Был бы я злобный пустой либертин,
Без октябрятской звезды в миокарде,
Хрен бы с ним.
Нет! Где б ты ни был на карте,
Не умирай, дорогой Ким Чен Ын!
* * *
Вступая в коровью лепешку,
Помни о том, как коровьи печали
Взаправду или понарошку
С тобой остаются в самом конце,
Коровьей печатью в лице.
Вступая в коровью лепешку,
Помни о том, что корова несчастна
Из всех одомашненных более. Кошка
Имеет жизнь сладкую, нянчит котят,
Корова своих не увидит телят.
Из детства я помню мамин рассказ:
Утром холодным в темном хлеву
Бабушка плакала, бога звала,
Корова тогда умерла.
Неиссякаемо вымя извечное,
Скорбной рукою человечества
Августа небо ухвачено млечное.
Герпеса корку прихватит мороз.
Из забывших меня можно —
Составить колхоз.
Есть дни
есть дни, когда в себя глядишь,
как в погреб тайный, детским взглядом
все ниже, и коленку ставишь сам
на любопытный край.
и там, у мира на краю,
ты остановишься, священный ужас
за попу схватит, сердце защемит,
и ангела крыло
нажмет стремительно «стенбай».
есть ночи — в них когда идешь,
и светофор дурацким желтым глазом —
ни света, ни тепла,
а все наоборот.
острог ли, красная дорожка
ковровая, наяды, брют, шипящий пузырьками,
а может, просто каша
да вода, да ночь в молитве.
есть вечера, когда
жена готовит, мама ждет,
и дети целят пистолетом, веселятся,
меж двух очей
счастливых мне, —
конечно, понарошку.
и мамины котлеты, самогон отца,
и сладкие минуты счастия —
сколь долго длиться им?
и мама скажет: «Хватит вам уже», —
и приберет долой бутыль.
есть утро где-то вдалеке,
в нем все на месте. По реке
плывет баркас, и в нем
с веслом старик Альцгеймер.
а ты на этом берегу
возьми бинокль
и сам себя узри.
там девушки купаются в прелестной наготе,
одна из них —
не буду говорить, кто есть.
Асе Бортник
Женой артиста быть непросто,
Не сладко это в жизни дело.
По сути, возглавляешь остров,
Где он, когда все надоело,
Воротится на остров свой,
Уставший, страшный и пустой.
И через пару дней он милый,
Хороший, славный и счастливый
Опять поедет кочевать,
Свое здоровье убивать.
А ты стоишь, жена артиста,
Как Пенелопа в аметистах,
И обнимают маму дети:
Наш папа лучше всех на свете.
* * *
И если мы умрем — то лишь от красоты.
В минуту скорбную, в пустых объятиях
И жизнь, и смерть, страшась, увидишь ты
Хохочущих. В одних и тех же платьях.
На платье черном — сизые цветы
Шевелятся. Дурацкие таблетки
Пусть ты не ел.
Пусть сердце — птица в клетке.
И мозг пусть мал с небесной высоты.
Улыбкой миловидною полна
Природа неизбежного. Она
Веселого желает разговора,
Беспечной зауми,
Пленительного вздора.
Не смоет спиртуозная волна
Сиюминутный гений твой:
Плевки в загробной дали,
Проделки фосфора и происки сырца,
Вещдоки из дуэльного свинца
Пока летят. Еще их не видали.
Под утро одинаковые платья
Две женщины упрячут в гардероб.
Для рифмы очень хочется, чтоб гроб
Хрустальным был. И якорные цепи
Качнутся. И схлопочет бес по репе,
Не лез бы под руку
в ночные клубы, чтоб.
Шли солдаты в февраль
Обо мне говорят: да, похоже, он нюхает что-то.

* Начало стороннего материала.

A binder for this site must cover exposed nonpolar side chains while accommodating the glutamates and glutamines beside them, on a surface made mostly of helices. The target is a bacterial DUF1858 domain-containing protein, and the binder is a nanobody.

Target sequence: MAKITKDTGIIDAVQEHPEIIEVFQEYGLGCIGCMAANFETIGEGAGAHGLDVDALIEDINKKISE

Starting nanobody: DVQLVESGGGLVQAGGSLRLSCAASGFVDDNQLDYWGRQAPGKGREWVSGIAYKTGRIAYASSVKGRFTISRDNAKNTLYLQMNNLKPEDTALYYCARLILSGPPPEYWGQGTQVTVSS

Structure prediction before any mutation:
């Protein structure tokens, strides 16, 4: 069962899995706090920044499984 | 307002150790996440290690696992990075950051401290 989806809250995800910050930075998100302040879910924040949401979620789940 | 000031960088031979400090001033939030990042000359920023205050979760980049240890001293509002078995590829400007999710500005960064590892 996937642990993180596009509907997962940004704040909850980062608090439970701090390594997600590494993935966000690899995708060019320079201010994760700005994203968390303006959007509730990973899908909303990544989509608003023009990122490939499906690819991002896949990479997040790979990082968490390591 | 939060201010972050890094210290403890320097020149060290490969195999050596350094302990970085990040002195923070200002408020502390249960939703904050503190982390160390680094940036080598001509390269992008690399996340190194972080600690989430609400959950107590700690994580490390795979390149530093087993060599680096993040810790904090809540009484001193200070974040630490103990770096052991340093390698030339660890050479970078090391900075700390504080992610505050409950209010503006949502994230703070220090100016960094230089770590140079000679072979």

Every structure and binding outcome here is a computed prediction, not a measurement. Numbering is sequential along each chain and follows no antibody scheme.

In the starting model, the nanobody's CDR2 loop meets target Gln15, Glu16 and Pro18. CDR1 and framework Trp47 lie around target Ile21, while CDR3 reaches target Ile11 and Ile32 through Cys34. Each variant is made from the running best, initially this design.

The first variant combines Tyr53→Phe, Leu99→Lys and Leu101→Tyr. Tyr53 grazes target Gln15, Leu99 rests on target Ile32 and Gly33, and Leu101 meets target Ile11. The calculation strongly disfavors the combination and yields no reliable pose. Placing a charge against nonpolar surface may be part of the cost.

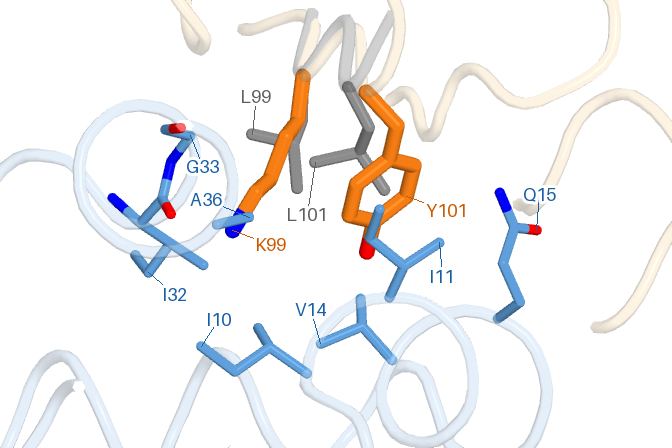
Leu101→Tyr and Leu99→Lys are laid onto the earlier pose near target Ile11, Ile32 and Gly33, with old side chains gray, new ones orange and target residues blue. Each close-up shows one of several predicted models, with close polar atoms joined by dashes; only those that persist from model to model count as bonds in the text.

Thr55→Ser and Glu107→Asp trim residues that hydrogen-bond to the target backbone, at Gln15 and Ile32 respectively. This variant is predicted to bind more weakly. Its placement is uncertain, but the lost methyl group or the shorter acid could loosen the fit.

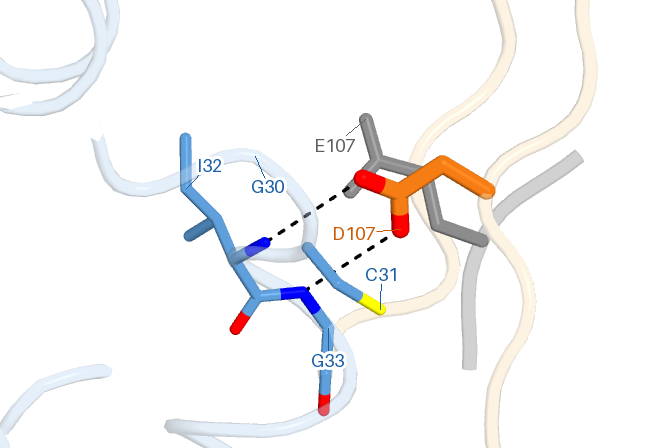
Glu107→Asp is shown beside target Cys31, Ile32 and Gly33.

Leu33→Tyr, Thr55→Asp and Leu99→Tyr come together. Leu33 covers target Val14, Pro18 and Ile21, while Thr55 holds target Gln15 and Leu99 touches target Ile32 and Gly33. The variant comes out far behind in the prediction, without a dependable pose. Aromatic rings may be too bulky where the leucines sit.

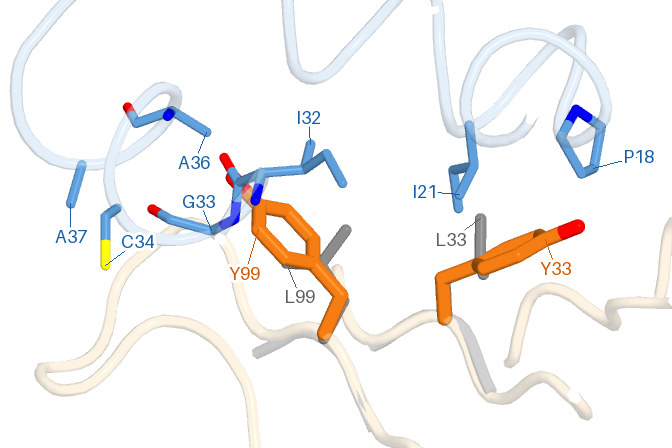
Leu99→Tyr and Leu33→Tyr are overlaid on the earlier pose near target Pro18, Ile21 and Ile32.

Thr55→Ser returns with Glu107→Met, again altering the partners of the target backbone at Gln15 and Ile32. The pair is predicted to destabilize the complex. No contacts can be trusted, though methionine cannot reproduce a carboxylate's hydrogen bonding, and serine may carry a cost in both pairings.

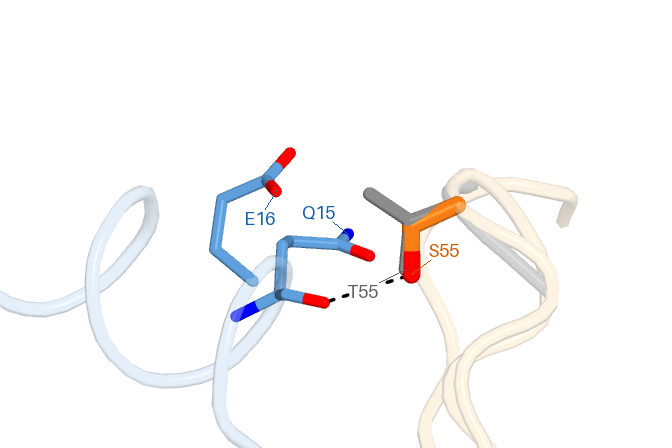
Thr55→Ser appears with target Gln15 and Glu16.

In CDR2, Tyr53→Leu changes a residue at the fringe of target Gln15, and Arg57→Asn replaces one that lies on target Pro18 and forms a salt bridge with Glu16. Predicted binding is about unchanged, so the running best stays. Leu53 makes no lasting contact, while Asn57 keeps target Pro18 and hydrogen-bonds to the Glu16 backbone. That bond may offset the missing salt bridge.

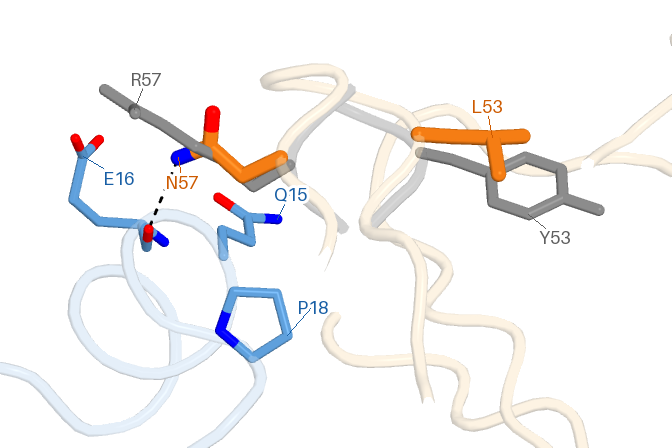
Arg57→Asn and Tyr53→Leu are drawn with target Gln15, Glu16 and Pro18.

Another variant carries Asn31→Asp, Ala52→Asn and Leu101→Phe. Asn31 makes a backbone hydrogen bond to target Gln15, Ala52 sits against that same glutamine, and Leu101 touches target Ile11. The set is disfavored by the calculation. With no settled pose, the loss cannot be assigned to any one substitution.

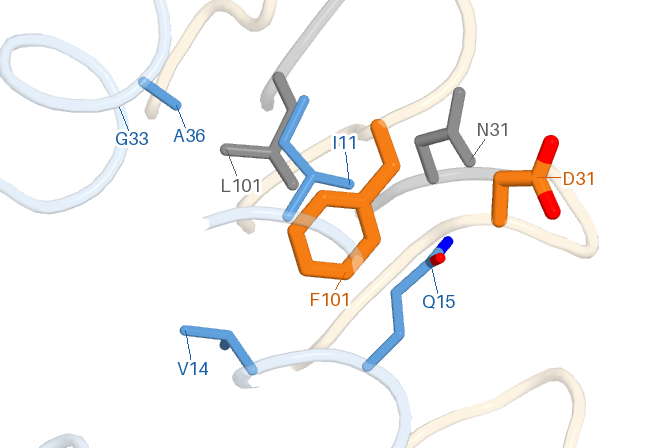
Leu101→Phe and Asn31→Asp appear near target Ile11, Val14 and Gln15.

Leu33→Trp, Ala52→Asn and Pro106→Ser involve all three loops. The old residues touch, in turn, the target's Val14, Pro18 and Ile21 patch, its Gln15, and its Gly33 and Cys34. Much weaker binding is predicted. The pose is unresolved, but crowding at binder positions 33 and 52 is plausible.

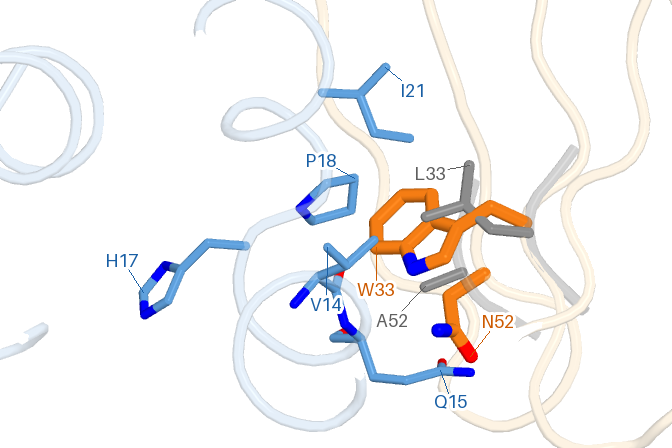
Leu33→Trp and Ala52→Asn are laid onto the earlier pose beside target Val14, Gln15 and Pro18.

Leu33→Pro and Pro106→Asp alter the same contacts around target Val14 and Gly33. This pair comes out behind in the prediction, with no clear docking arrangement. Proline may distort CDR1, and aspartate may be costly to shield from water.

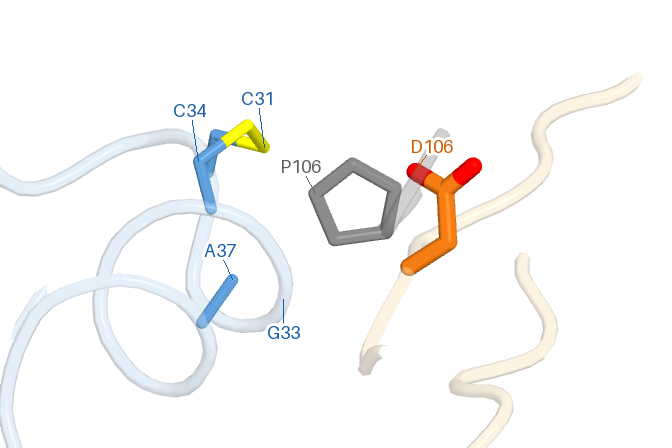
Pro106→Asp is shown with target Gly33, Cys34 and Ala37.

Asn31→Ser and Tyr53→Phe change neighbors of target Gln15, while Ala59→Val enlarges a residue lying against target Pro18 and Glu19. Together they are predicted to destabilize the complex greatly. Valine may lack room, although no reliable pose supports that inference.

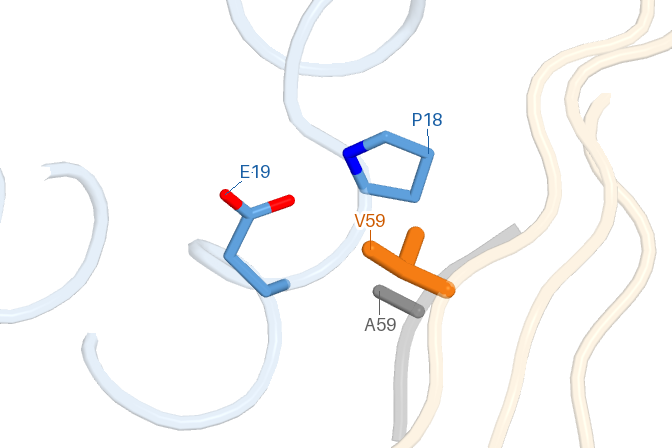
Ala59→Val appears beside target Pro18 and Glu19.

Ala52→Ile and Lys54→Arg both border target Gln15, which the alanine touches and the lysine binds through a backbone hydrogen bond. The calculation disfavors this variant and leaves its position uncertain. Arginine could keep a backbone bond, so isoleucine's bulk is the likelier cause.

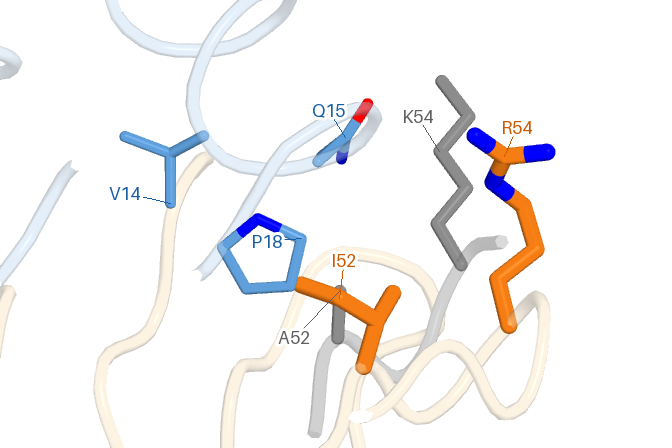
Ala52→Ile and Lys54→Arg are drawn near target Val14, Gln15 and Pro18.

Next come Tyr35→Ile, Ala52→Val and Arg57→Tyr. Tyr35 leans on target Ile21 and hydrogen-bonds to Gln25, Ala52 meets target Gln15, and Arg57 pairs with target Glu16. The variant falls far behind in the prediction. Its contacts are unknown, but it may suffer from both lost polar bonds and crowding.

Даже обидно. Ну, странная это работа —
Быть пропеллером, частью невидимой тяги.
Мы рождены, чтобы дни свои кончить в отваге.
Дай же, Господи, собственным сном уснуть.
Пусть падает снег на понурую головогрудь,
Лапы скользят, не чувствуя голых веток.
Память моя — кладбище нервных клеток.
Ползу. Ждет апреля вороний грай.
У меня нет ушей, зато дровяной сарай
И дубовую сырость антеннами чувствую вот
Ночей биполярных улыбчивый луноход.
Лопатина Лида, сотрудница мамы моей,
Есть, говорила, прибор у правильных у людей,
Мерить способен прибор дыхание насекомых,
Лежит он без дела. Там, у хороших знакомых.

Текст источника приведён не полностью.